MODÈLE DE GOUVERNANCE
L’espace Belledonne a proposé un siège pour les accompagnateurs et guides en tant que groupe socio-économique professionnel sur le territoire. Cela a permis de créer une sous-section des guides et accompagnateurs de montagne au sein de l’association « Au Fil de Belledonne », qui regroupe les petits acteurs du tourisme et de l’accueil de Belledonne. Ça permet de commencer à structurer ces professions sur Belledonne. Le territoire a besoin d’interlocuteurs dans les professions de montagne.
Il faut accepter le principe qu’il existe des tensions entre communautés sur le territoire et ne pas s’interdire certains sujets pour chercher ensemble un terrain d’entente, surtout si on veut favoriser une dimension d’accueil.
Par exemple, les conflits d’usage avec les chasseurs sont récurrents et parfois dramatiques. Dans le partage du territoire, il y a une façon de dire aux autres qu’on les a pris en compte, dans les règles qu’on se donne et qu’on respecte effectivement. Ce degré de vivre ensemble est à construire. Je ne me sens pas toujours en sécurité dans la forêt quand je croise des chasseurs qui ne prennent pas la peine de casser leur fusil pendant leurs déplacements, même sur des itinéraires de randonnée fréquentés. La chasse fait partie de la tradition des territoires de montagne, mais elle doit s’adapter au territoire d’aujourd’hui avec les diverses pratiques. Une place n’est jamais due, cela se mérite. Il serait de l’intérêt de tous et des chasseurs en premier de chercher des solutions ensemble sur le territoire plutôt que d’attendre qu’elles soient imposées de Paris après un fait divers sanglant de trop. Il peut y avoir des cartographies informatives sur les zones de pratiques comme les zones de chasse ou de balade en fonction des saisons ? Ou des jours sans chasse le week-end ? Il manque une base partagée. Chacun doit apprendre à se respecter et à connaître l’autre et faire de l’application de ces règles une fierté, une sorte d’identité revendiquée comme un label de qualité.

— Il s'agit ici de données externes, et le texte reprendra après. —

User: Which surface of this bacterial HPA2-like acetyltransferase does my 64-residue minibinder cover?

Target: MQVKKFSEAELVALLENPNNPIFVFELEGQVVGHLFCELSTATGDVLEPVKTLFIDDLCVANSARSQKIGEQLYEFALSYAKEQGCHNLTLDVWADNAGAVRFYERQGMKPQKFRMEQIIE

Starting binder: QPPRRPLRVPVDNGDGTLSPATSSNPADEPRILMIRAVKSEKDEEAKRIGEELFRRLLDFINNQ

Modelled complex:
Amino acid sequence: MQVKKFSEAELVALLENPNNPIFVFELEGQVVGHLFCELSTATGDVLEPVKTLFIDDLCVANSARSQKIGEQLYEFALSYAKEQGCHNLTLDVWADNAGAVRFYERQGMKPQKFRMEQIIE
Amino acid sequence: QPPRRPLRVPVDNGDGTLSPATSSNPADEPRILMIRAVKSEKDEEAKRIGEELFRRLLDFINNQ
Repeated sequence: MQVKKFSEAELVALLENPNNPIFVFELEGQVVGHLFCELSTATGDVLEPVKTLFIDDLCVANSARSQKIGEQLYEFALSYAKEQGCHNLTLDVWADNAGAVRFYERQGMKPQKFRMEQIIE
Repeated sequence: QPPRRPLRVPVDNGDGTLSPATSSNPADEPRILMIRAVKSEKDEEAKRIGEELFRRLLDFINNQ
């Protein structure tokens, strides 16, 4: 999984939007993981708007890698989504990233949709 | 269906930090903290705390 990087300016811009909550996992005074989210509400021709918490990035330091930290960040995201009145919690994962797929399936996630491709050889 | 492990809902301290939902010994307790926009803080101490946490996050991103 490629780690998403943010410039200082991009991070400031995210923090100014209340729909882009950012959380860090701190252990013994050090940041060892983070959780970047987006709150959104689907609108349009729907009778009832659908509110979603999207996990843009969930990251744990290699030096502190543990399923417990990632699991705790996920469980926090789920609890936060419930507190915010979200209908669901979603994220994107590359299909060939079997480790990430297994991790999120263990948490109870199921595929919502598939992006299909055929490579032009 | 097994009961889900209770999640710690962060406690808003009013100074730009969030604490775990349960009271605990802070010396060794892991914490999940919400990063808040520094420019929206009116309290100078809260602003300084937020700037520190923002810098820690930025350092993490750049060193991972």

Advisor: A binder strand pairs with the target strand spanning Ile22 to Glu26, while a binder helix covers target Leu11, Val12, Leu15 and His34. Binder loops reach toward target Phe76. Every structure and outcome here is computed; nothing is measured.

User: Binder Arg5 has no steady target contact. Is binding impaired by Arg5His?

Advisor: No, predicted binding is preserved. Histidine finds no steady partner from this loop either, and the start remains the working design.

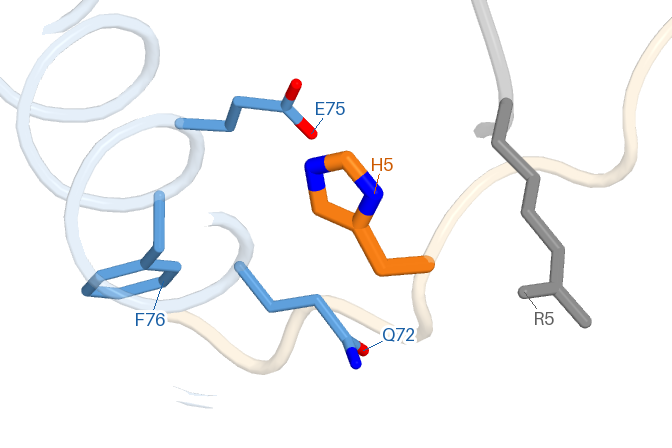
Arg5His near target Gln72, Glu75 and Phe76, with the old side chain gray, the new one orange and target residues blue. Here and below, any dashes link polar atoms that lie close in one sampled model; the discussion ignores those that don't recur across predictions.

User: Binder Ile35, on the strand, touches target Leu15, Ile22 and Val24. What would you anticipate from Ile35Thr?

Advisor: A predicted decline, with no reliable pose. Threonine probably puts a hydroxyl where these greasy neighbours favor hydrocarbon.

Jean-Marc Vengeon, entretien avec Hugues Bazin, Belledonne, novembre 2015
Les Chronique Obliques sont basées sur des rencontres déambulatoires avec des acteurs/habitants du territoire. Chaque visite s’ouvre sur un paysage intérieur et extérieur. Chaque déambulation donne lieu à un article publié sur le blog. Cette chronique constitue la trame d’un récit collectif qui enrichit une cartographie et un outillage conceptuel et méthodologique entre forme écrite et physique, matérielle et immatérielle pour les Rencontres Obliques de Belledonne.